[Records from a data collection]
+++

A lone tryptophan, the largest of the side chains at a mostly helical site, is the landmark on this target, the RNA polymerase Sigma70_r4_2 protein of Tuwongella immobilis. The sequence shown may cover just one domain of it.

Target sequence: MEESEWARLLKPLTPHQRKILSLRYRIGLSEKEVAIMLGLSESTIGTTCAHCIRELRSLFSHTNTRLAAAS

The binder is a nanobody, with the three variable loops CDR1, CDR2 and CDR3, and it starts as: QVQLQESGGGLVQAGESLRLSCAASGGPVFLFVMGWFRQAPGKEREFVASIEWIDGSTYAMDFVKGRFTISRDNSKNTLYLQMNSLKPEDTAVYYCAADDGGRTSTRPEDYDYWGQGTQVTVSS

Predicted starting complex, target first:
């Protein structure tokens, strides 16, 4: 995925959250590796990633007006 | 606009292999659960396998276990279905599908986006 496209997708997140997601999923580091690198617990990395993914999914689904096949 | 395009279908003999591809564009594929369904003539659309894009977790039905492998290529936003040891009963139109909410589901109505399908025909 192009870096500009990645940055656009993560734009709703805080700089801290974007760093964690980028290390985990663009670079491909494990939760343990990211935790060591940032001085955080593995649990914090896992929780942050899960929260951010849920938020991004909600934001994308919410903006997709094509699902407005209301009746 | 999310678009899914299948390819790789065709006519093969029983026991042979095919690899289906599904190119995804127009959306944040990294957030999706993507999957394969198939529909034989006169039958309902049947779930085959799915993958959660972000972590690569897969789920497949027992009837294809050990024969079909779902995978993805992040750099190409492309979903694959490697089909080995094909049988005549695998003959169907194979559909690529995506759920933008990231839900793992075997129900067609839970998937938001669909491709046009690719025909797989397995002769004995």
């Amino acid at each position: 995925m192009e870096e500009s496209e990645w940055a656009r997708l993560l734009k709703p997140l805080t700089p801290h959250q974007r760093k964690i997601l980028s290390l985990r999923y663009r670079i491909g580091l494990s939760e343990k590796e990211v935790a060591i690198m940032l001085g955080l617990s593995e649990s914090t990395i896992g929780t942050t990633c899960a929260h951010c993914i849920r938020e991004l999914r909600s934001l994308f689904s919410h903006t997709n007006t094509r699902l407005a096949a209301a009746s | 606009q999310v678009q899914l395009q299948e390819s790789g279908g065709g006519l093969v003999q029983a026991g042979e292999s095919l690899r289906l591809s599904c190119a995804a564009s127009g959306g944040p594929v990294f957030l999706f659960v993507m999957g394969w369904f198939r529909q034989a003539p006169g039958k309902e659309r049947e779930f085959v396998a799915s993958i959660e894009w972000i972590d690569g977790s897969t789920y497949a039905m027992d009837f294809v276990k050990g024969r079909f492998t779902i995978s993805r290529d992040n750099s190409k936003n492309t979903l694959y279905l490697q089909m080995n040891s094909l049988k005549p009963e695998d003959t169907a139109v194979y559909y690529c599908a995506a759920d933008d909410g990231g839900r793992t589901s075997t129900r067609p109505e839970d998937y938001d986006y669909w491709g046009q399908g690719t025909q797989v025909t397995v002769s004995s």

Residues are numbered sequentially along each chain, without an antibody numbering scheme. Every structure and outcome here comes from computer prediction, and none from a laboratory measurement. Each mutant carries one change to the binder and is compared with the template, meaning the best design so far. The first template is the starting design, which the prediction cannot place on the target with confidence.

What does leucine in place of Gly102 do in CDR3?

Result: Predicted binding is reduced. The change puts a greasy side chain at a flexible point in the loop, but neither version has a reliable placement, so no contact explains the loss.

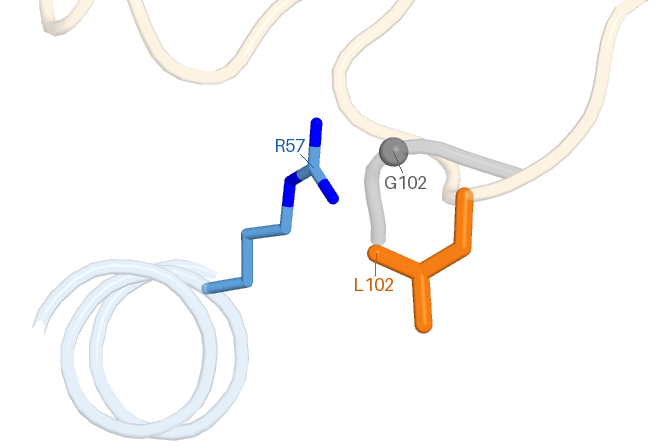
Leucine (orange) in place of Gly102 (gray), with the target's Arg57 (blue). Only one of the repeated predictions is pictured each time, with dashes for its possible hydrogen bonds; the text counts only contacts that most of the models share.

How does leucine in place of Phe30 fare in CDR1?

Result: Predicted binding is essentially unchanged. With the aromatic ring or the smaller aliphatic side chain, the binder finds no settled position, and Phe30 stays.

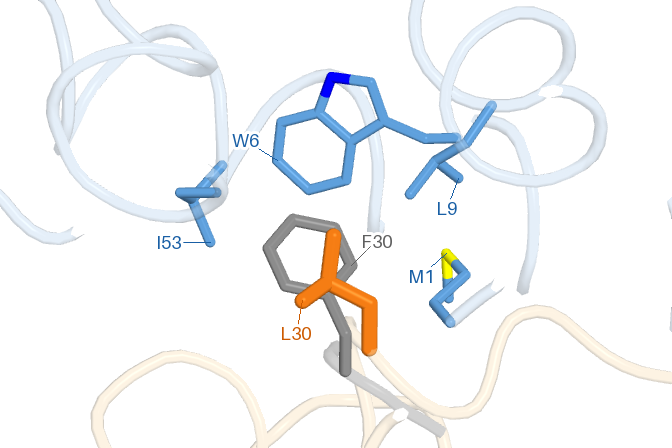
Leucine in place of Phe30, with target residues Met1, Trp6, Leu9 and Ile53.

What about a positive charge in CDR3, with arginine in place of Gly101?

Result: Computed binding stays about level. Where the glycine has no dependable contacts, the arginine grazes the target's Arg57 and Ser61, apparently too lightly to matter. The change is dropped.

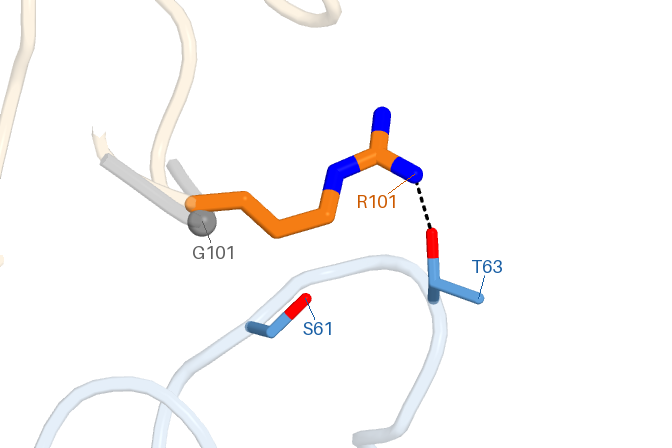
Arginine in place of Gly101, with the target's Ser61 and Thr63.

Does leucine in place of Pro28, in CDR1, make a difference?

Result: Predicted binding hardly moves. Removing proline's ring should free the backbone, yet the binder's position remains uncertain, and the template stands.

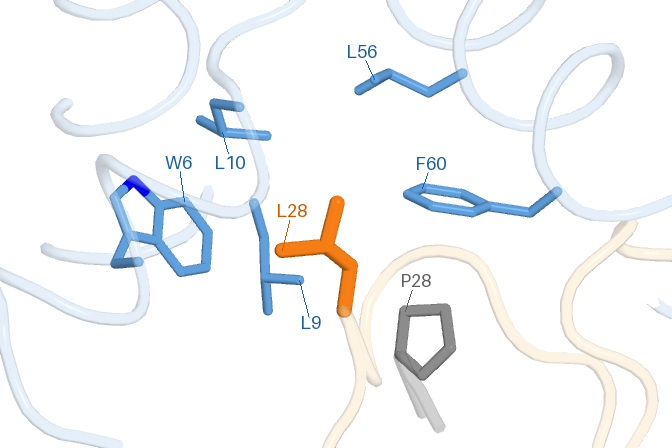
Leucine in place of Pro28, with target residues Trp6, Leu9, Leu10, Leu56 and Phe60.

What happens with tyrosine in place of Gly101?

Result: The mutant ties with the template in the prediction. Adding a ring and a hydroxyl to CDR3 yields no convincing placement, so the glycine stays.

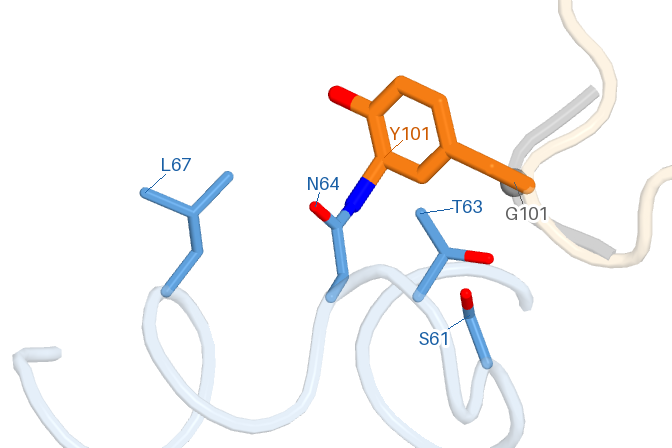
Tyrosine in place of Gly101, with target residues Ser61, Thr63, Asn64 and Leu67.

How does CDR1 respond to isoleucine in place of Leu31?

+++

= WHAT YOU HAVE TO DO =
Pick out every line above that contains the word "binding" and copy it.

= THE ANSWER =
Result: Predicted binding is reduced. The change puts a greasy side chain at a flexible point in the loop, but neither version has a reliable placement, so no contact explains the loss.
Result: Predicted binding is essentially unchanged. With the aromatic ring or the smaller aliphatic side chain, the binder finds no settled position, and Phe30 stays.
Result: Computed binding stays about level. Where the glycine has no dependable contacts, the arginine grazes the target's Arg57 and Ser61, apparently too lightly to matter. The change is dropped.
Result: Predicted binding hardly moves. Removing proline's ring should free the backbone, yet the binder's position remains uncertain, and the template stands.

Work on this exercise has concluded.